The Green Education Center is the latest addition to Baltimore’s Parks & People Foundation’s Auchentoroly Terrace campus, benefiting from the generosity of Building Design + Construction magazine and multiple industry sponsors. The 14’ x 43’ modular building was designed pro bono by Ziger/Snead Architects in collaboration with students from the School of Architecture + Planning at Morgan State University, with site implementation and owner representative services provided pro bono by Synthesis. Constructed by local builder Modular Genius, it houses flexible spaces for use by the nonprofit’s BRANCHES training and workforce development activities and the Community Greening Resource Network (CGRN) program.
The modular building’s massing and exterior has been designed to complement the Sally & Butch Michel Center for Parks & People while providing a contemporary counterpoint to the historic Stone House and Carriage House, all located on the restored 9-acre site. The Carriage House and the Growing Green Center define two sides of a deck that will accommodate meetings for BRANCHES and facilitate material and resource distribution for CGRN, while focusing occupants’ views back to the site’s larger context of nearby historic Druid Hill Park. Inside, the building features much-needed service spaces (kitchenette, restroom, and washroom) adjoining a flexible educational space.

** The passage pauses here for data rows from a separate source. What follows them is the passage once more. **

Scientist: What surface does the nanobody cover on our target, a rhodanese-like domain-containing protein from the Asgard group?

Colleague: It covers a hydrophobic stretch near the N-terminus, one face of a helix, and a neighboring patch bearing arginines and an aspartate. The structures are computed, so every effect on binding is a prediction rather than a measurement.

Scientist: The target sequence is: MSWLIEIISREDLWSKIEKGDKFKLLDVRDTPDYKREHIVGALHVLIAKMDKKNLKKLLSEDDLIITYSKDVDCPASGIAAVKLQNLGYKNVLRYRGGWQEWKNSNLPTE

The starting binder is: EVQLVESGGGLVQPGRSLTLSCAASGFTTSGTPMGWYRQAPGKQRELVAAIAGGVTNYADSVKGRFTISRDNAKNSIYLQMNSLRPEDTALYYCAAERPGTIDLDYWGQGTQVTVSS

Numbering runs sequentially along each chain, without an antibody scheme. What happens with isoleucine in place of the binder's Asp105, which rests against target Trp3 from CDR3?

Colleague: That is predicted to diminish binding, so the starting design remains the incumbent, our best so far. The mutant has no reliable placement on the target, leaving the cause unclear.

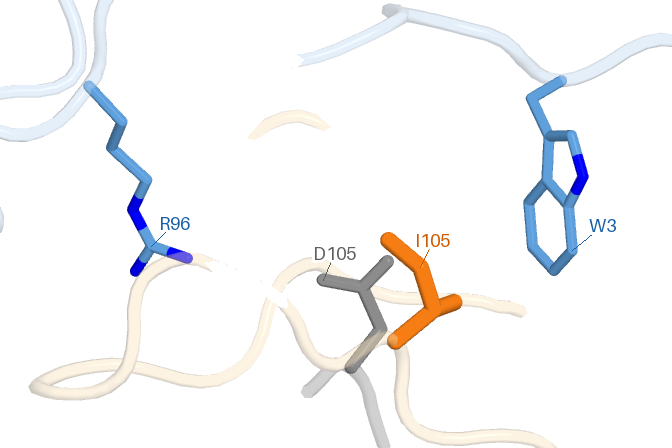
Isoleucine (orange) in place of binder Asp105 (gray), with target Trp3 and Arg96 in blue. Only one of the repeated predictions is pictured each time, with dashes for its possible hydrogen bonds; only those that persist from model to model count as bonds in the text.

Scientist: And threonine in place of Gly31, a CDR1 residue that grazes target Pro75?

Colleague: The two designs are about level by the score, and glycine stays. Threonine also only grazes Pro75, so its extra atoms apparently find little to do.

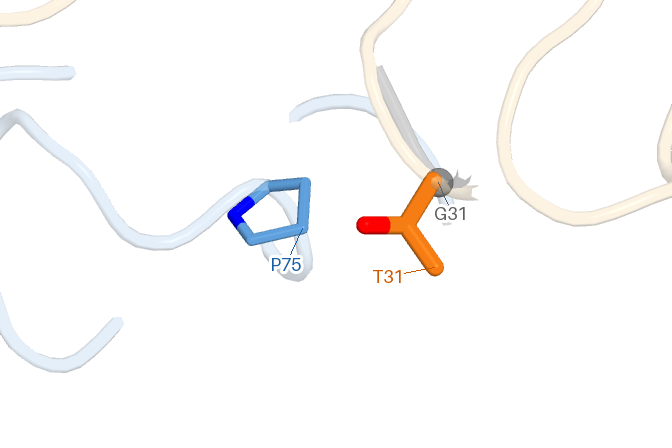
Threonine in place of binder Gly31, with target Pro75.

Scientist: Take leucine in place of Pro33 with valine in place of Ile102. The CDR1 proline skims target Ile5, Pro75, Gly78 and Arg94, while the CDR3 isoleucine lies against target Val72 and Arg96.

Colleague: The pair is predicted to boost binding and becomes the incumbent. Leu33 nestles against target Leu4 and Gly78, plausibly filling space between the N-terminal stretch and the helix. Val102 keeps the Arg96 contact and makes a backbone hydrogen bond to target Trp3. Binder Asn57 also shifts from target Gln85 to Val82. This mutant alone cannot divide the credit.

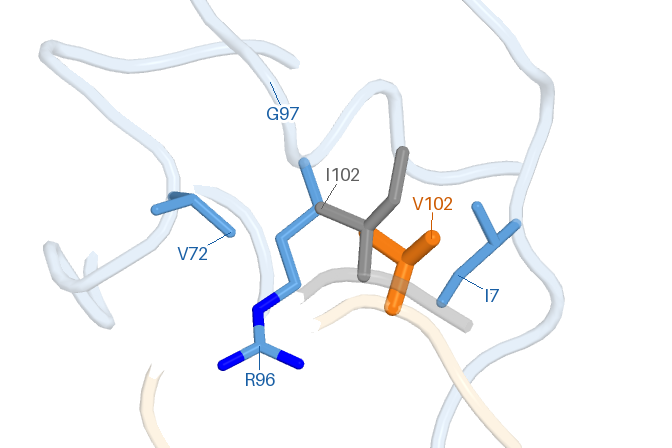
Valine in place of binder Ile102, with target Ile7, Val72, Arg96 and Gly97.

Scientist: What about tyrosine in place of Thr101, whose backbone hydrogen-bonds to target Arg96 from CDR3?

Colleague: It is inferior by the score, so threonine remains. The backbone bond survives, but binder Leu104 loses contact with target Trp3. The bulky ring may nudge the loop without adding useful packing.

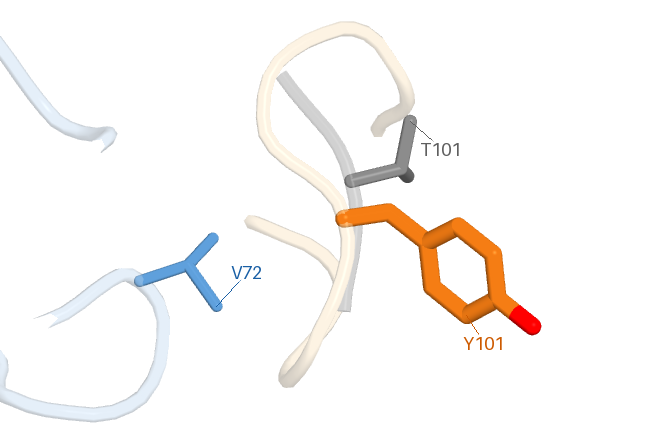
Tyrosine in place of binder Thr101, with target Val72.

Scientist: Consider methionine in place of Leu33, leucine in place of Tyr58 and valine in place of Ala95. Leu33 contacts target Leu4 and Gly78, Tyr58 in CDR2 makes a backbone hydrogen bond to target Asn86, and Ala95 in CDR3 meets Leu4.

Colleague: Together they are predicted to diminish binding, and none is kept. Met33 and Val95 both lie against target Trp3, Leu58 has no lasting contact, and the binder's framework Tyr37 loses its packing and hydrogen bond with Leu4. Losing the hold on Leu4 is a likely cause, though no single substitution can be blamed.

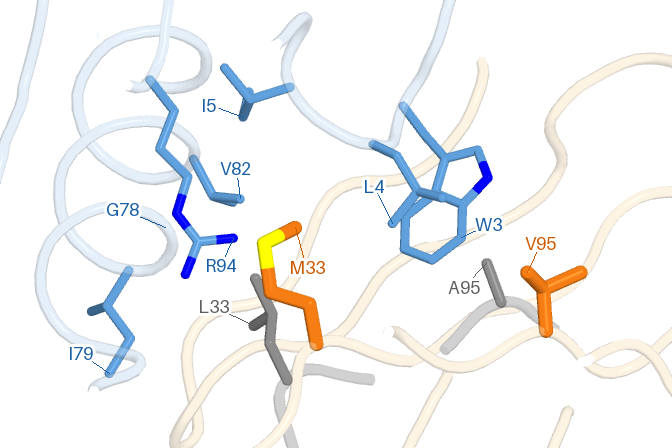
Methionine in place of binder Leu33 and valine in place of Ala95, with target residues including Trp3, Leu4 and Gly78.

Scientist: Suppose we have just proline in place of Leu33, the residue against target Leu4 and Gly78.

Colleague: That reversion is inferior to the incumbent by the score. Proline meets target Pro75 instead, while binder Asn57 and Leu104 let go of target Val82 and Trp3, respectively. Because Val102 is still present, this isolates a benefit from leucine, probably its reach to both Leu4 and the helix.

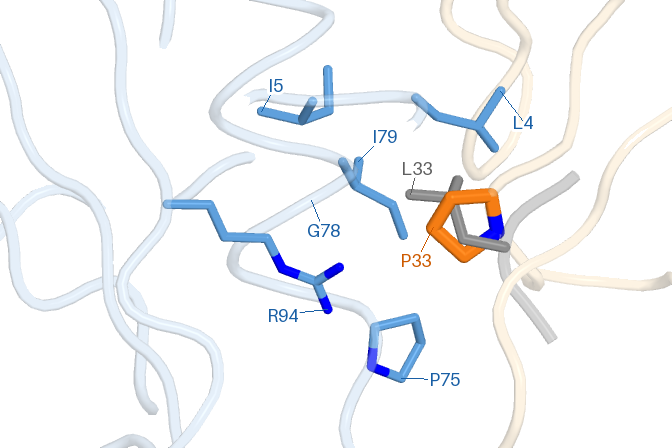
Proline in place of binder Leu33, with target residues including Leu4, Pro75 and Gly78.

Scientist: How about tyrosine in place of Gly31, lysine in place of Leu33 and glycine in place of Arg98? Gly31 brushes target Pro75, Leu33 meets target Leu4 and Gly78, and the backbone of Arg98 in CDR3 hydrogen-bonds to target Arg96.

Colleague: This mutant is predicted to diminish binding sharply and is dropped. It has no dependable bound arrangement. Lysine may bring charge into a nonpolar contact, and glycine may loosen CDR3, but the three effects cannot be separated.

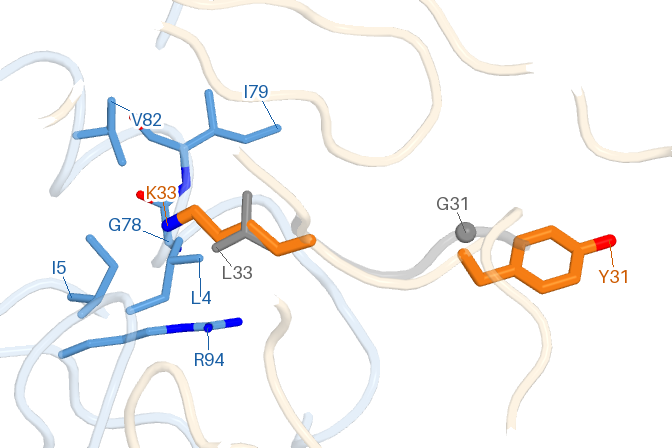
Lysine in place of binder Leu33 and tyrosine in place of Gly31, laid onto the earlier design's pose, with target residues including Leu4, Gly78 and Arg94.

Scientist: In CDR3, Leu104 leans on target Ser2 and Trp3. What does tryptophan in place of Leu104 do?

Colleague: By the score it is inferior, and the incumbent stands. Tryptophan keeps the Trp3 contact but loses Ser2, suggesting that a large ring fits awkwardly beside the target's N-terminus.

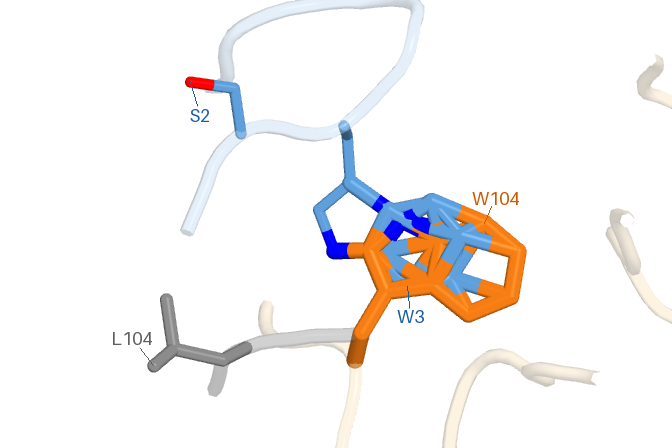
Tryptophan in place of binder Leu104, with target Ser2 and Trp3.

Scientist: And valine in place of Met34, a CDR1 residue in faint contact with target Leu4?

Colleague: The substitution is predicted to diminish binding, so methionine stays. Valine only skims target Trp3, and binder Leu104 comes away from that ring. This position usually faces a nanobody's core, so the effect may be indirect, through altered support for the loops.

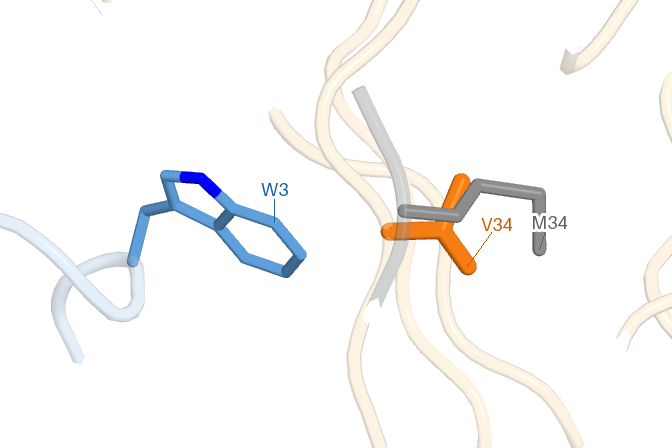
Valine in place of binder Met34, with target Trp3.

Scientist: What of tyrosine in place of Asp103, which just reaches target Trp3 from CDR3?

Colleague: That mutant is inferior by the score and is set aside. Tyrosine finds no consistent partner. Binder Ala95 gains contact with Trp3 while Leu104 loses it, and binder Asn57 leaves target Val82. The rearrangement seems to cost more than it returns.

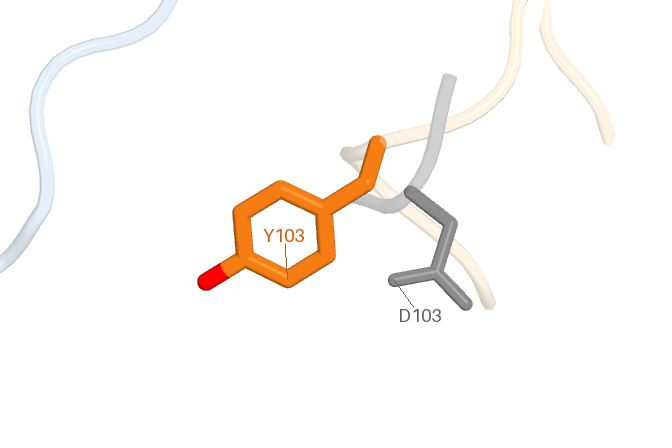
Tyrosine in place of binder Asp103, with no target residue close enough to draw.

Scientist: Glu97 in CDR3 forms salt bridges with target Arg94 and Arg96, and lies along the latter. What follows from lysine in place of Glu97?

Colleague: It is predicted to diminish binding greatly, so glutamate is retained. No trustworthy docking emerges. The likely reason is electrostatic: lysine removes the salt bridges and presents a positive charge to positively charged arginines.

The new building showcases modular construction as a sustainable building strategy, adding to other methods already used on the campus: the adaptive reuse of an existing building (the Stone House) and energy-efficient new construction utilizing a high-performance exterior envelope (the Michel Center). Additional sustainable strategies include a high albedo roof surface, low-flow fixtures, daylighting, mechanized solar shading, energy-efficient appliances, natural ventilation, and an energy-efficient VRF system. A rainwater collection system featuring an oversized gutter and storage tank serves as a teaching tool that is used to irrigate nearby modular micro-farms.